By Richard Jeffreys
The field of immune-based therapies (IBT) offers hope that researchers can develop strategies allowing people with HIV to delay or interrupt antiretroviral therapy, ideally reducing drug resistance problems and side effects due to HAART (highly active antiretroviral therapy). In theory, immune-based therapies could offset the damage to the immune system done by HIV, improve the quality and strength of the immune response, or help the immune system control HIV without antiretrovirals. Yet while we have nearly 20 antiretroviral drugs that attack HIV replication, we have no approved therapies directed at the immune system.

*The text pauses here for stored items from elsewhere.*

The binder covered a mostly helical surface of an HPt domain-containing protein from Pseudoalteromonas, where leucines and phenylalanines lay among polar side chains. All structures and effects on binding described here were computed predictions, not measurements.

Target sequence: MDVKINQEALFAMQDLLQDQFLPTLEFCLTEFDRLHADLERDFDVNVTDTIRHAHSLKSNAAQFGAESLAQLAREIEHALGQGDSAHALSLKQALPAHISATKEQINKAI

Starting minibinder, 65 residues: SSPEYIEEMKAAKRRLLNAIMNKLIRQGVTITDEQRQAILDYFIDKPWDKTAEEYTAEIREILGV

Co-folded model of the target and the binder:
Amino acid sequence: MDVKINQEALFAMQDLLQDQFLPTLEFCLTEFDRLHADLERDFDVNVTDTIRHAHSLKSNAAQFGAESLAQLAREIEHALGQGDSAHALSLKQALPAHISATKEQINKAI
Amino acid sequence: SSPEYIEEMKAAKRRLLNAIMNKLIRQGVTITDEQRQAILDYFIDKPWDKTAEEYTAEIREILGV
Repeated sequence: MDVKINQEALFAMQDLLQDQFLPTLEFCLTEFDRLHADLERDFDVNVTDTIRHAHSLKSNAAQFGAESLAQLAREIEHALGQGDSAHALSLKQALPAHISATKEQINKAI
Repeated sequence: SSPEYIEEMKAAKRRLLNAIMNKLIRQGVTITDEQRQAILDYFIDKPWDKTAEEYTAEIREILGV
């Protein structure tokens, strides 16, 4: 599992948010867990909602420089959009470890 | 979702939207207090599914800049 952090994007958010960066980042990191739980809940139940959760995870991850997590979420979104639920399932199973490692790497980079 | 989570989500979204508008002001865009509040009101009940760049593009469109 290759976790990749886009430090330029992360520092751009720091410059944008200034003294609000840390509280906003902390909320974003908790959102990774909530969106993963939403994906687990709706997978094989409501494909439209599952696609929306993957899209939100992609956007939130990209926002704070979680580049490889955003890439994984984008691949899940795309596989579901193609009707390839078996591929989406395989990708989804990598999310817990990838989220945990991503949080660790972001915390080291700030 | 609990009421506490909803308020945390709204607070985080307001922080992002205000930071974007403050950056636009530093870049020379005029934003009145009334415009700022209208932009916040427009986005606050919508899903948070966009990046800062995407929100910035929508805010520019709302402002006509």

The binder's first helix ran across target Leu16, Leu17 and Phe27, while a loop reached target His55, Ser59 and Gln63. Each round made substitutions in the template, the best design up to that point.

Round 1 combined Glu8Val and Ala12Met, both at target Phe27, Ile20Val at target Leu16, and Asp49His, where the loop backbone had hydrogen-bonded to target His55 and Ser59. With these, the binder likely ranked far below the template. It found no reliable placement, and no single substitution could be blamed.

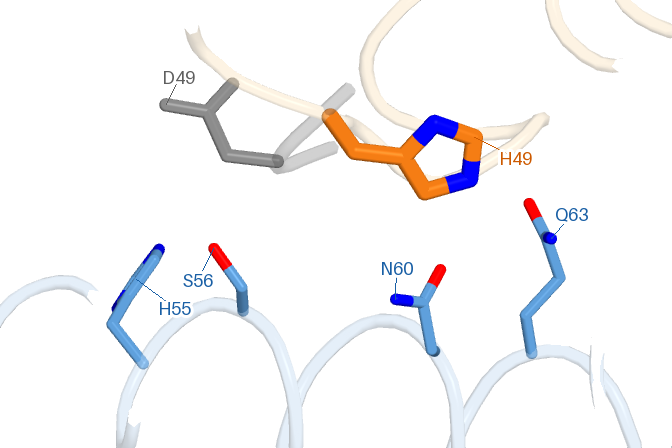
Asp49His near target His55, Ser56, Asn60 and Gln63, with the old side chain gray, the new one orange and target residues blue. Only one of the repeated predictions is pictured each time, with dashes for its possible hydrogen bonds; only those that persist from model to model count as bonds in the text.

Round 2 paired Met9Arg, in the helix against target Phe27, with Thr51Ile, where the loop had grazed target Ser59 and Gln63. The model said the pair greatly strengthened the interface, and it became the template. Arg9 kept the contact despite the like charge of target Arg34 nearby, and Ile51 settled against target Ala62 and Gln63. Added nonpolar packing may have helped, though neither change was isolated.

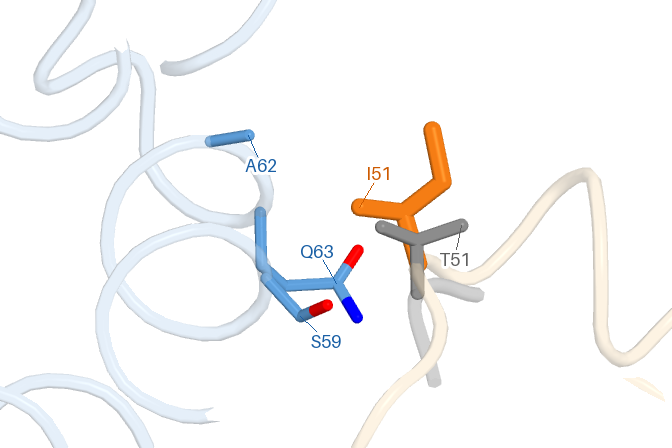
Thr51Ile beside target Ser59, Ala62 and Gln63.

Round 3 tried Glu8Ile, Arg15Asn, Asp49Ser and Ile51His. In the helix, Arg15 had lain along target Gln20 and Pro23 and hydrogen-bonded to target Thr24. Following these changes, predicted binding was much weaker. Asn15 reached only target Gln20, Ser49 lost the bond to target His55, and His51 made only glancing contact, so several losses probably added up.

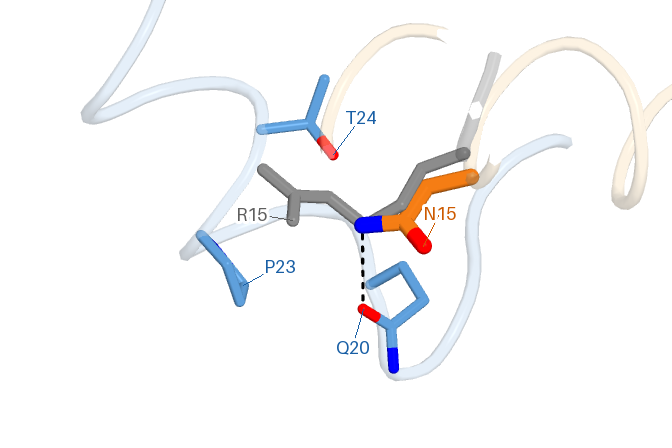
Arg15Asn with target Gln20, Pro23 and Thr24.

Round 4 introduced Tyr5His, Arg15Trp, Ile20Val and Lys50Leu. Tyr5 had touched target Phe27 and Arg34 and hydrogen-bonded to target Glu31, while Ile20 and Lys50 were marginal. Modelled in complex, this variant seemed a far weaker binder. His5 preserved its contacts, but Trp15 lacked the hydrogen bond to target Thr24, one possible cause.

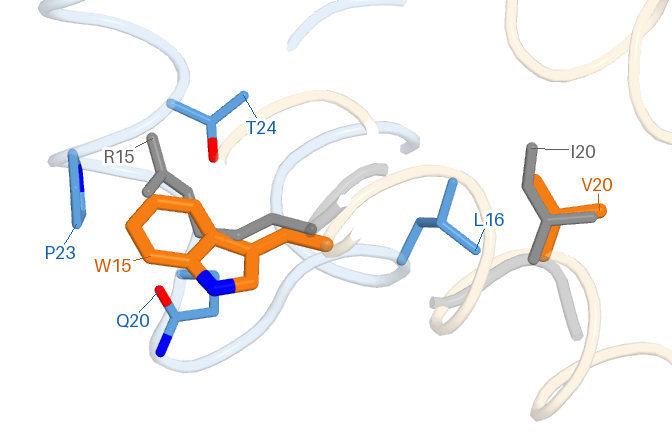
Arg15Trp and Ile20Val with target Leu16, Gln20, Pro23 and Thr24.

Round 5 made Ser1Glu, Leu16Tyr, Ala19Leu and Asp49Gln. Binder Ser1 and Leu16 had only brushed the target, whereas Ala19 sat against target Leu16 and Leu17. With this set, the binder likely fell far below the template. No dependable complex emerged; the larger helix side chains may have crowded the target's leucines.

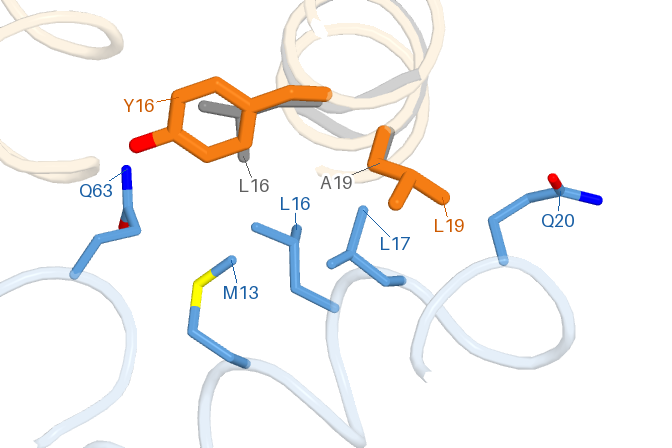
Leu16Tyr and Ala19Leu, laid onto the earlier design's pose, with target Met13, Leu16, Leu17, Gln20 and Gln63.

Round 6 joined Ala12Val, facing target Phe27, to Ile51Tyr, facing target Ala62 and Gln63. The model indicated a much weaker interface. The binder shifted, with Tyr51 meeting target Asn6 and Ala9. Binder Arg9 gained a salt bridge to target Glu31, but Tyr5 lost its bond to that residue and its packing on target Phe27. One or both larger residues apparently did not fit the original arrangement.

Despite the potential for changing HIV treatment, only one immune-based therapy, interleukin-2, is currently in phase III trials—and the results from these SILCAAT and ESPRIT trials won’t be available for years. Therapeutic vaccines, designed to improve the immune system’s ability to control HIV in people who are chronically infected, are still in the early stages of development (with the exception of the Phoenix-like tenacity of Remune). The therapeutic vaccines furthest along are being researched in small studies designed to determine safety and measure changes in the immune response to HIV.

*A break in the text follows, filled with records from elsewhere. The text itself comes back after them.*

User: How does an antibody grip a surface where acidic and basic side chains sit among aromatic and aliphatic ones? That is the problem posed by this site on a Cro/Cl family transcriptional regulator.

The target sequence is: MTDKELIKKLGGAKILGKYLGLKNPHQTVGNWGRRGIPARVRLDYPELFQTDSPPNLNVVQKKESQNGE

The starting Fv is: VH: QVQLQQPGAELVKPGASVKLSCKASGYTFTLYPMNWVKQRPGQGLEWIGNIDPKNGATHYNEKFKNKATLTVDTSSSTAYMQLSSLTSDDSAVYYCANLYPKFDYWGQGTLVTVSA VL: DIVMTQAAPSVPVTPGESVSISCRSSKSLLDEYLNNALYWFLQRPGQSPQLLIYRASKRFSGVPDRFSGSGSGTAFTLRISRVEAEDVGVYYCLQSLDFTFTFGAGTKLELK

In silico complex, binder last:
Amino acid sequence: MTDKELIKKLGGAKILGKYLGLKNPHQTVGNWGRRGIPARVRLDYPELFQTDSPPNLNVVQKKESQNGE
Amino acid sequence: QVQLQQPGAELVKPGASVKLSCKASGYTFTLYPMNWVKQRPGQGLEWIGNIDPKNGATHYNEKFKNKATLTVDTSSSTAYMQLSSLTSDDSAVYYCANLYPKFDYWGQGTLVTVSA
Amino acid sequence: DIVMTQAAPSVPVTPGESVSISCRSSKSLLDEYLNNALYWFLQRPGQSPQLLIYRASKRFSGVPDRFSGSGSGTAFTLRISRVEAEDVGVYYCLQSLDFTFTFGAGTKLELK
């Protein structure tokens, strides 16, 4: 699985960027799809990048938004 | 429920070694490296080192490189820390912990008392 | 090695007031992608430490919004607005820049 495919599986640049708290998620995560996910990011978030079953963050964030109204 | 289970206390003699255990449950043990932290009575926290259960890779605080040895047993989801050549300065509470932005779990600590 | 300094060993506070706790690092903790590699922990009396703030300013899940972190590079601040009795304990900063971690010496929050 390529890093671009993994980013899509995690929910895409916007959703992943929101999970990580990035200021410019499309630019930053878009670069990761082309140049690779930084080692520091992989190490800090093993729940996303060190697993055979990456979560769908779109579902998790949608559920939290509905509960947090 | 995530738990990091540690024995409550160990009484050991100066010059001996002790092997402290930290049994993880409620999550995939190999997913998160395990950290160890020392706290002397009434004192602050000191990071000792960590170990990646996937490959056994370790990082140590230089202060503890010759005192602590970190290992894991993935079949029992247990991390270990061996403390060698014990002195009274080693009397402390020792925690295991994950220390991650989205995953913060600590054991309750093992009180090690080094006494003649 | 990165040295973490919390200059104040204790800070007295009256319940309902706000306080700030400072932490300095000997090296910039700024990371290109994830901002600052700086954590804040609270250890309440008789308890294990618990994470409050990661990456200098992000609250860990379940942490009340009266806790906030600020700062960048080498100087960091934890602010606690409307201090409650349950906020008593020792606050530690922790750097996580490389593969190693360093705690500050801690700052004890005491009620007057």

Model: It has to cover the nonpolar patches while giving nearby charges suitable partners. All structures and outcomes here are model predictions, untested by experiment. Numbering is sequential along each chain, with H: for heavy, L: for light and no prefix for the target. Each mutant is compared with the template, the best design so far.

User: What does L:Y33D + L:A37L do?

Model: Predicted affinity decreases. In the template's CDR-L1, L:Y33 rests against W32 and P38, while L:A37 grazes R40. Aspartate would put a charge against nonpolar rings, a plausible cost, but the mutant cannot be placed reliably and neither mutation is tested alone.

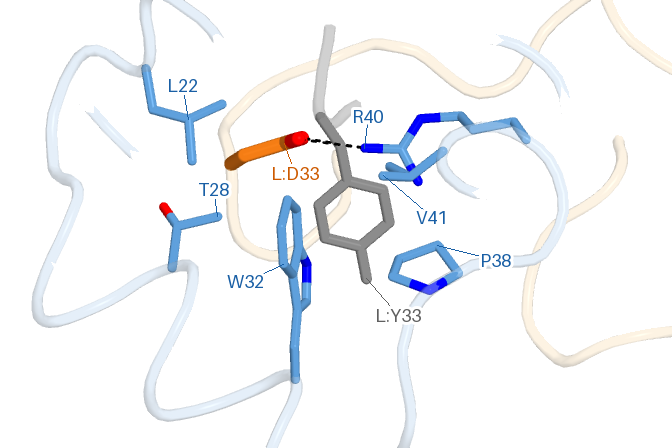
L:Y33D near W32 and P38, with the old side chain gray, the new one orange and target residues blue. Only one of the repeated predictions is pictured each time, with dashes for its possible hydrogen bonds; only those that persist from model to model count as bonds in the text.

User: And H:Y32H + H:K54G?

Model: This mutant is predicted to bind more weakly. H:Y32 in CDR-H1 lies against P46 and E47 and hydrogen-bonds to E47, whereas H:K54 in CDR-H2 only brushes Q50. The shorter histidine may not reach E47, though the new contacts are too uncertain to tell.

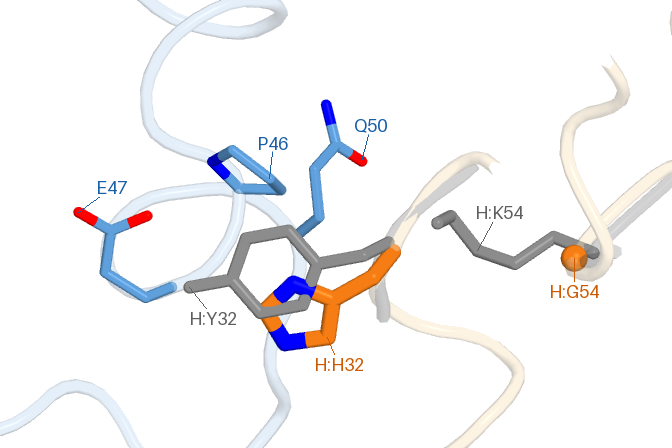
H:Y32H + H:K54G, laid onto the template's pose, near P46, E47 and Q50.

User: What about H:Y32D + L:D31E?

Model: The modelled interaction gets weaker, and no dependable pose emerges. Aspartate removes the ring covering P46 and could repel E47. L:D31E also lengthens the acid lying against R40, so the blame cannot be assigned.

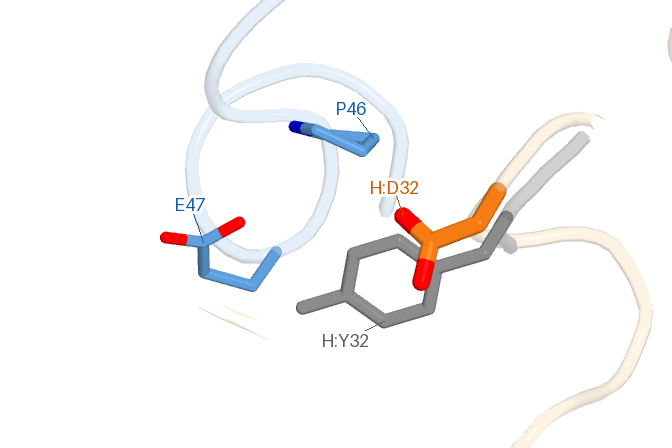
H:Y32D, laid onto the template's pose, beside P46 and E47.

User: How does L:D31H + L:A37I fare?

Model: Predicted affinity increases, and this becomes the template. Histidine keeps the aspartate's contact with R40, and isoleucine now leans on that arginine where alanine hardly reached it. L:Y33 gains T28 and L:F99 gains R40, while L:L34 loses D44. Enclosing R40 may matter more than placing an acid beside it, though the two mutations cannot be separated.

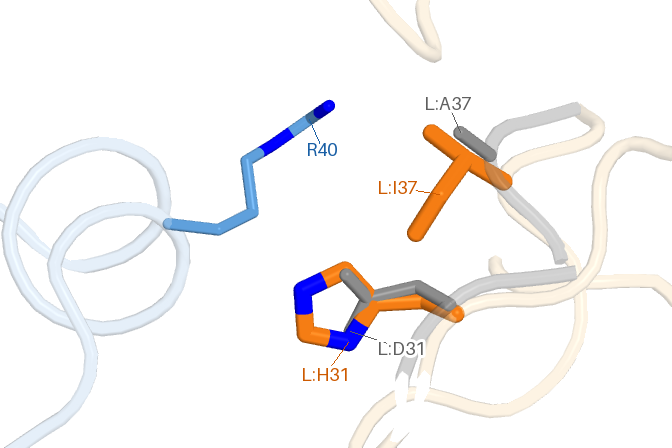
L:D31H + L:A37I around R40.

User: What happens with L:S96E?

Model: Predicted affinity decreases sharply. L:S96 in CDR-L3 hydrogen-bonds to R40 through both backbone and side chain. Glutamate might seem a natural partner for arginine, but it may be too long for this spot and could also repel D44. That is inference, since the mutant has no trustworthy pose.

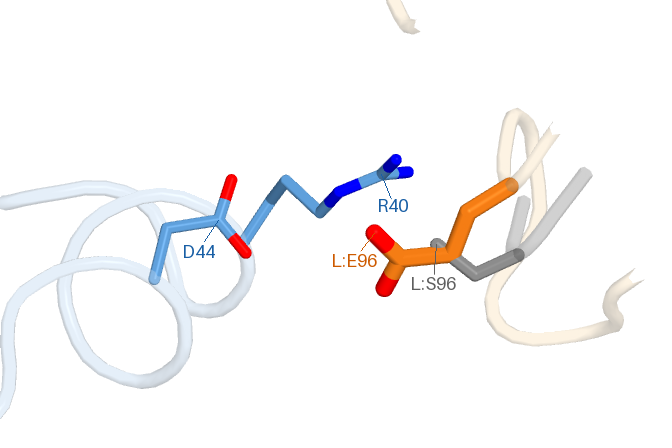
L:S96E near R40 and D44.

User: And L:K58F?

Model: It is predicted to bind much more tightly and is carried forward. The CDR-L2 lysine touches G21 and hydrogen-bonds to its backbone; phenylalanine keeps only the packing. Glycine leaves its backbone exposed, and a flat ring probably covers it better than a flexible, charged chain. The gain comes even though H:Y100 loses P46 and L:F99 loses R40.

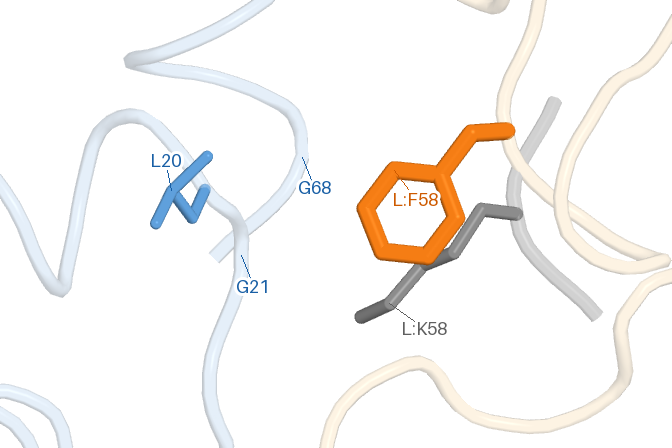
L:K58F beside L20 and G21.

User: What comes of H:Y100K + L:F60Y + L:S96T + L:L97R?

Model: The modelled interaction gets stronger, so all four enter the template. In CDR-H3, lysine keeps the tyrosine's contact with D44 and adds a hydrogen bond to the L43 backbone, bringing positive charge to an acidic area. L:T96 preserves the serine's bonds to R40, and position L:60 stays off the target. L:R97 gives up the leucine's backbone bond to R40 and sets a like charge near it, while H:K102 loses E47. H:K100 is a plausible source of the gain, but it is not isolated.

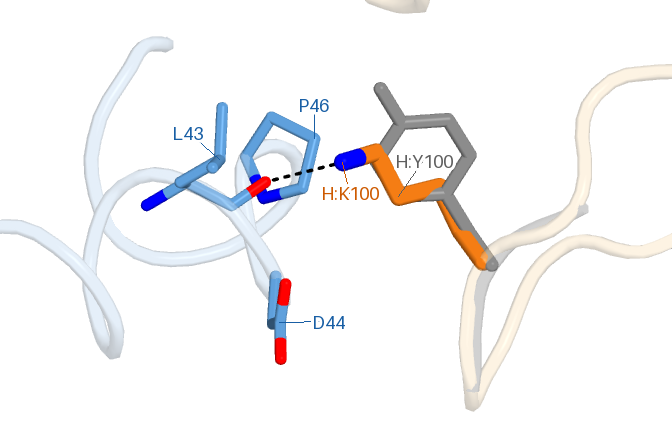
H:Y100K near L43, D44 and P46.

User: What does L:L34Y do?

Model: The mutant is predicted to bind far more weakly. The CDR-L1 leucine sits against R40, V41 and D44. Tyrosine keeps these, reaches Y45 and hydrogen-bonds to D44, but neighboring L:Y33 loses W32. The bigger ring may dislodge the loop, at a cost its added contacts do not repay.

At this year’s Retrovirus conference, results from a small German study of an HIV-nef based vaccine as well as results from two French ALVAC based vaccine studies failed to generate much enthusiasm.
Other European researchers looked at using mycophenolate mofetil (MMF), an immunosuppressant used to prevent organ rejection in kidney, liver, and heart transplants, to see if it might indirectly prevent HIV replication potentially reduce the viral reservoir of HIV-infected cells by inhibiting the proliferation of CD4 cells (similar to the proposed mechanism of action for hydroxyurea). Results from these studies were mixed and inconclusive. Interestingly, the AIDS Clinical Trials Group in the U.S. is currently studying MMF in combination with DAPD (amdoxovir), an experimental nucleoside analogue, in treatment-experienced patients.